-- Goal of the exercise --
Set down each line from the start of the material exactly, please, up to and including the one that contains "At the start, the binder's first".

- - - - - - -

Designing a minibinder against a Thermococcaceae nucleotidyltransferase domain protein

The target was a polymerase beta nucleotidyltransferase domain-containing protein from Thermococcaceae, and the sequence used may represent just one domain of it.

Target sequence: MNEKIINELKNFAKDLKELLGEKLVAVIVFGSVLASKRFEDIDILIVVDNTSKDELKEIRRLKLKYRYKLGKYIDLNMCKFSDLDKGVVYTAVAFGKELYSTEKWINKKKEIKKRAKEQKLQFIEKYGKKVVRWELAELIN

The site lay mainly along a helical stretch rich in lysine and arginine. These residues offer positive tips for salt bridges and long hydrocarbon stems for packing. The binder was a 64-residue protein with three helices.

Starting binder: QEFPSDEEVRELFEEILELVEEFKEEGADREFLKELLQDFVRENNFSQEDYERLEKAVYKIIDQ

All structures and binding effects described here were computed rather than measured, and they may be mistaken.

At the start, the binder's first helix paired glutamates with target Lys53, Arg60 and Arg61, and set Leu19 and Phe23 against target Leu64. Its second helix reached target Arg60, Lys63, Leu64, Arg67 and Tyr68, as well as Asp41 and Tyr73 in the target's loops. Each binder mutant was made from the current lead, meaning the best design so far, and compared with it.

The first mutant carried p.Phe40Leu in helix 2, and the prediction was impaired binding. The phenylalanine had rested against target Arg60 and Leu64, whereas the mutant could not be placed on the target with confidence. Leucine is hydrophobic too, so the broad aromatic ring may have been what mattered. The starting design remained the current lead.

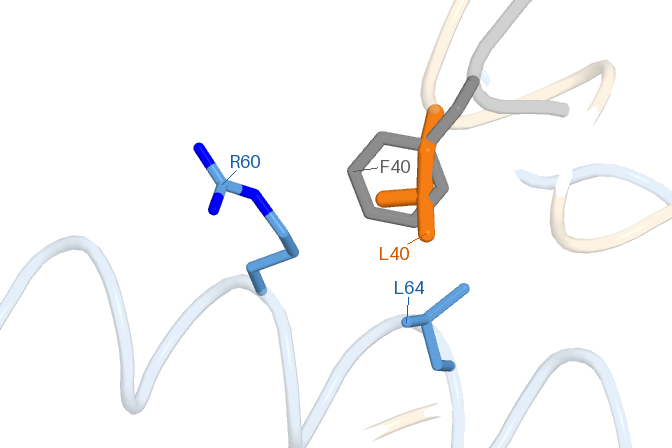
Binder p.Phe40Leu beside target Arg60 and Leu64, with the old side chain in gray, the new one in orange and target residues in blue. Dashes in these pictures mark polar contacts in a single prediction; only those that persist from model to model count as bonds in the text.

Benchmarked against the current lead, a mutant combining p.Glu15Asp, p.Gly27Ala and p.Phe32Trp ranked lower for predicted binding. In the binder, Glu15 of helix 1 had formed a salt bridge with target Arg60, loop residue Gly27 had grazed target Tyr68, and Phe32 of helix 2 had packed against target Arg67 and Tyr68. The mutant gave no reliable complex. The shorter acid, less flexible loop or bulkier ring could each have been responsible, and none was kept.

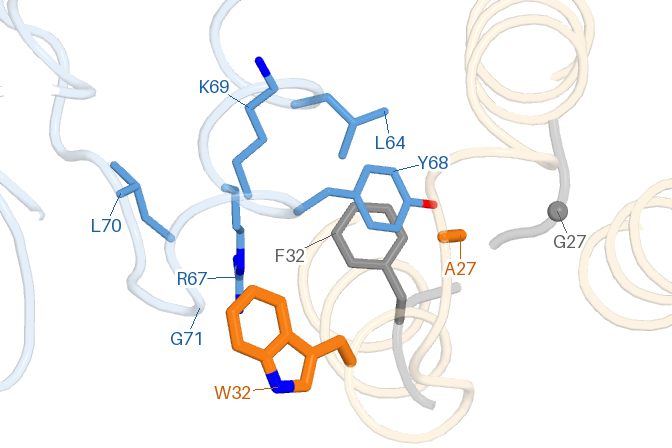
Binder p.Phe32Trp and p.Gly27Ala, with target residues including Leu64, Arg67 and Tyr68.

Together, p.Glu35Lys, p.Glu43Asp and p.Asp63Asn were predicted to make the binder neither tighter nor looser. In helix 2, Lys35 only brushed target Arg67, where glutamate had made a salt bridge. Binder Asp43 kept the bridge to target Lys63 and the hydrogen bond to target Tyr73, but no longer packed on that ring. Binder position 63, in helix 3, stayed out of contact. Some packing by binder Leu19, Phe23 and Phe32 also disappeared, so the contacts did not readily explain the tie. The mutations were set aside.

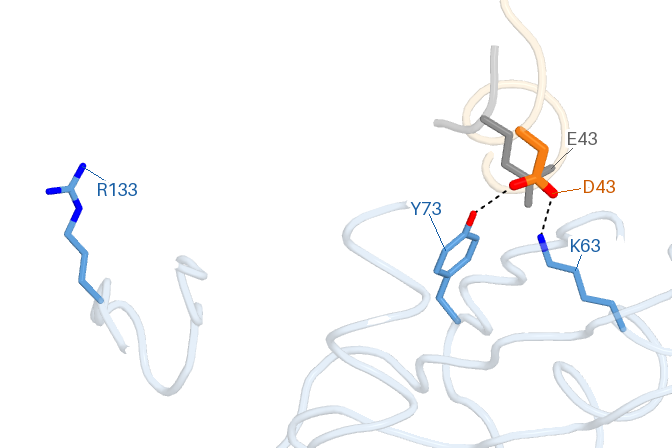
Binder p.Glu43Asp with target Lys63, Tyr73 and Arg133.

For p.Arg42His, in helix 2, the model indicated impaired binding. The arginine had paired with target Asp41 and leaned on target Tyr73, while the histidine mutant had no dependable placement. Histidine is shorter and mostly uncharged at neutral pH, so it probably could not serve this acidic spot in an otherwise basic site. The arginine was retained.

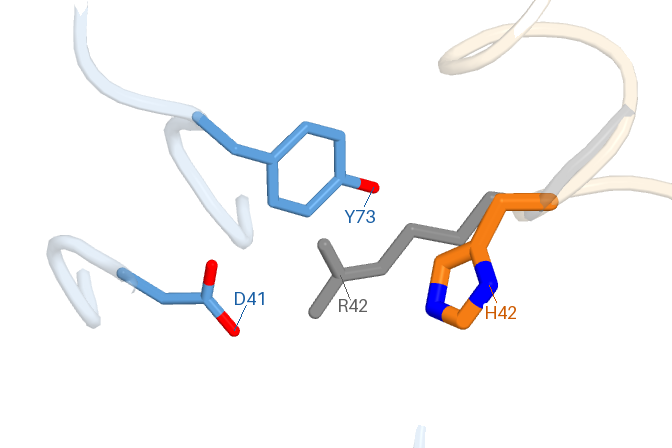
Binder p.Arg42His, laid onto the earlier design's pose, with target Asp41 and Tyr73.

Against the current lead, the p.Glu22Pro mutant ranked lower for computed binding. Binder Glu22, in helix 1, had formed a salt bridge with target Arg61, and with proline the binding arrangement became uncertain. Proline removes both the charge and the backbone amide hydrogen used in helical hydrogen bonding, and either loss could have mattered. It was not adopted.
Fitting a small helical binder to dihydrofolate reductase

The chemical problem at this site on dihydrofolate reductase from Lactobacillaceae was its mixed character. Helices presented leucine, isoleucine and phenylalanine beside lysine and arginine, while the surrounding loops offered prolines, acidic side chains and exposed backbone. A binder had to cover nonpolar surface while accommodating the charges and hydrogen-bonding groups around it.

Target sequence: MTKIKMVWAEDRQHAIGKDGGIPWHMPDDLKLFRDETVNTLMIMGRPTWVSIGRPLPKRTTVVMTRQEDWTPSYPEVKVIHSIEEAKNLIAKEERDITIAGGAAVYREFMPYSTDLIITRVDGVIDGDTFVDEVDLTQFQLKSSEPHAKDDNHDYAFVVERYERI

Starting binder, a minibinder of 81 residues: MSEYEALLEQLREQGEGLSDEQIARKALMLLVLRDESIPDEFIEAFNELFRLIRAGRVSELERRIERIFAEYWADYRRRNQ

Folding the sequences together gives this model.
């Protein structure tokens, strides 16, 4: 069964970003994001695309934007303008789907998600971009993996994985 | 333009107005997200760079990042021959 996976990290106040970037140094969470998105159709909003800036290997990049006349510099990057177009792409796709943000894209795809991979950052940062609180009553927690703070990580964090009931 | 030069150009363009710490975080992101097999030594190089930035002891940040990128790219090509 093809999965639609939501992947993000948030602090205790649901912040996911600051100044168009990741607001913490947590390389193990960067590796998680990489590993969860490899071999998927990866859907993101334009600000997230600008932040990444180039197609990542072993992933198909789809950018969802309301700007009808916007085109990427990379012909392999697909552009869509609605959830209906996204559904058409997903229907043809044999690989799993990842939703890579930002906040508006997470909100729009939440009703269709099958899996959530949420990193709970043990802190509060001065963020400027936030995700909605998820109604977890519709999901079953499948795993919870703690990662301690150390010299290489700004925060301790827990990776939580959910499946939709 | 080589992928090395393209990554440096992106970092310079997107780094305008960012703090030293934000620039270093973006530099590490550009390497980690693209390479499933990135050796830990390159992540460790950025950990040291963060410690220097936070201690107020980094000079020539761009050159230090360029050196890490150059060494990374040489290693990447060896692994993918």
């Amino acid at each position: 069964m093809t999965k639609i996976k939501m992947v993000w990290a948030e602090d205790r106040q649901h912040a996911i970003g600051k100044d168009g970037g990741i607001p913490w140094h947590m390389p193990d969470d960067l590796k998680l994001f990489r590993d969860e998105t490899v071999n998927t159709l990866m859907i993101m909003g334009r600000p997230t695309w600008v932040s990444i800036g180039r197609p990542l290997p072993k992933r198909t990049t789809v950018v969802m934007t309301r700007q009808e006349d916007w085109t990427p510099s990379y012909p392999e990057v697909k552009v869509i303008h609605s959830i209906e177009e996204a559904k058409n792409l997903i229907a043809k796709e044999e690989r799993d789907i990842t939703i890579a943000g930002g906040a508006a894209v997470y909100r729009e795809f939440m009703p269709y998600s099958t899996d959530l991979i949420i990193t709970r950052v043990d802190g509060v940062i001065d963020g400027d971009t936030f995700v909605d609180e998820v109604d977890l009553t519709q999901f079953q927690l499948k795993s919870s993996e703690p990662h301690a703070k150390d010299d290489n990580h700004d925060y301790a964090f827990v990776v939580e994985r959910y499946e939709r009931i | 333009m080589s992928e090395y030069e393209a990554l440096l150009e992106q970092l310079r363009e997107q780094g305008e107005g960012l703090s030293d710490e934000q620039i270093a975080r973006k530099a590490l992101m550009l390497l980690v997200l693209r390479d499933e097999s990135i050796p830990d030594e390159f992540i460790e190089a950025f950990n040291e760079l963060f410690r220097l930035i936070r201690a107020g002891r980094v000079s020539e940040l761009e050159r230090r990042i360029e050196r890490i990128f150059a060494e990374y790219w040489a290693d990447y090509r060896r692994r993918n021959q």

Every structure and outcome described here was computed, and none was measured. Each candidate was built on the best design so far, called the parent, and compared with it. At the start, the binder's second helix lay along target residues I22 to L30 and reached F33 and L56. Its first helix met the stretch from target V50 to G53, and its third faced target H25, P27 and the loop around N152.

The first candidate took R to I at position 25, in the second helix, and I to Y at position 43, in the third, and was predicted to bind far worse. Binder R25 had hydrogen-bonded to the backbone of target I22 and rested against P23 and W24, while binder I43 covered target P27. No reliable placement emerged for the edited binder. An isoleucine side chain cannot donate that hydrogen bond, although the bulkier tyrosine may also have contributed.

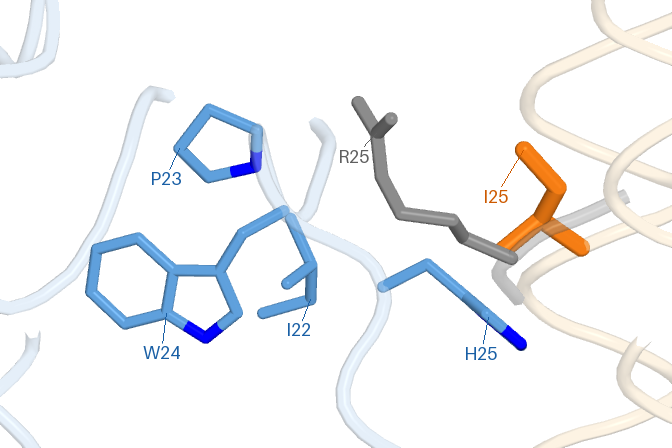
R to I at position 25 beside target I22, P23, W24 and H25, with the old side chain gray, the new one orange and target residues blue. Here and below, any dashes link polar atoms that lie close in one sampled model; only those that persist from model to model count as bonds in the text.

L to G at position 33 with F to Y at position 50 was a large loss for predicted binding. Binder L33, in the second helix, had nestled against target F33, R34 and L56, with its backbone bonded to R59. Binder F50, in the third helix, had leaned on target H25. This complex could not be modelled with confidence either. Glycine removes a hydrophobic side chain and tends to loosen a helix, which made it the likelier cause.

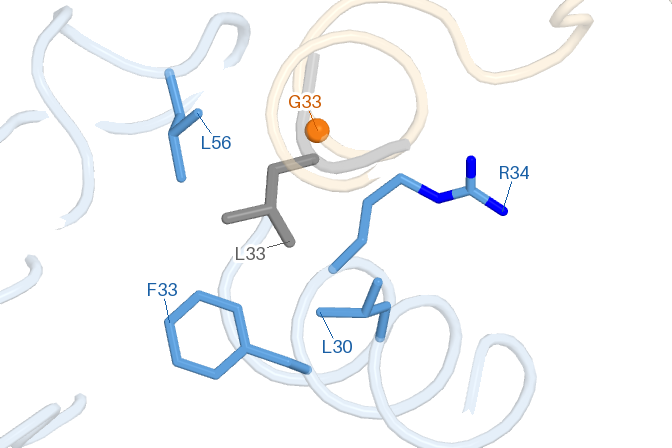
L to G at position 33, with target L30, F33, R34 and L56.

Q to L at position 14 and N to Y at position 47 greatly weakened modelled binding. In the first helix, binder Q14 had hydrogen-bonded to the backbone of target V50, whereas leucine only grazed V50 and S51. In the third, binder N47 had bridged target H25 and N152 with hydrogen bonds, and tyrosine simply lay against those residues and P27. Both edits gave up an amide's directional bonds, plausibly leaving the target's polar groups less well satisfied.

- - - - - - -

-- Output for this task --
Designing a minibinder against a Thermococcaceae nucleotidyltransferase domain protein

The target was a polymerase beta nucleotidyltransferase domain-containing protein from Thermococcaceae, and the sequence used may represent just one domain of it.

Target sequence: MNEKIINELKNFAKDLKELLGEKLVAVIVFGSVLASKRFEDIDILIVVDNTSKDELKEIRRLKLKYRYKLGKYIDLNMCKFSDLDKGVVYTAVAFGKELYSTEKWINKKKEIKKRAKEQKLQFIEKYGKKVVRWELAELIN

The site lay mainly along a helical stretch rich in lysine and arginine. These residues offer positive tips for salt bridges and long hydrocarbon stems for packing. The binder was a 64-residue protein with three helices.

Starting binder: QEFPSDEEVRELFEEILELVEEFKEEGADREFLKELLQDFVRENNFSQEDYERLEKAVYKIIDQ

All structures and binding effects described here were computed rather than measured, and they may be mistaken.

At the start, the binder's first helix paired glutamates with target Lys53, Arg60 and Arg61, and set Leu19 and Phe23 against target Leu64. Its second helix reached target Arg60, Lys63, Leu64, Arg67 and Tyr68, as well as Asp41 and Tyr73 in the target's loops. Each binder mutant was made from the current lead, meaning the best design so far, and compared with it.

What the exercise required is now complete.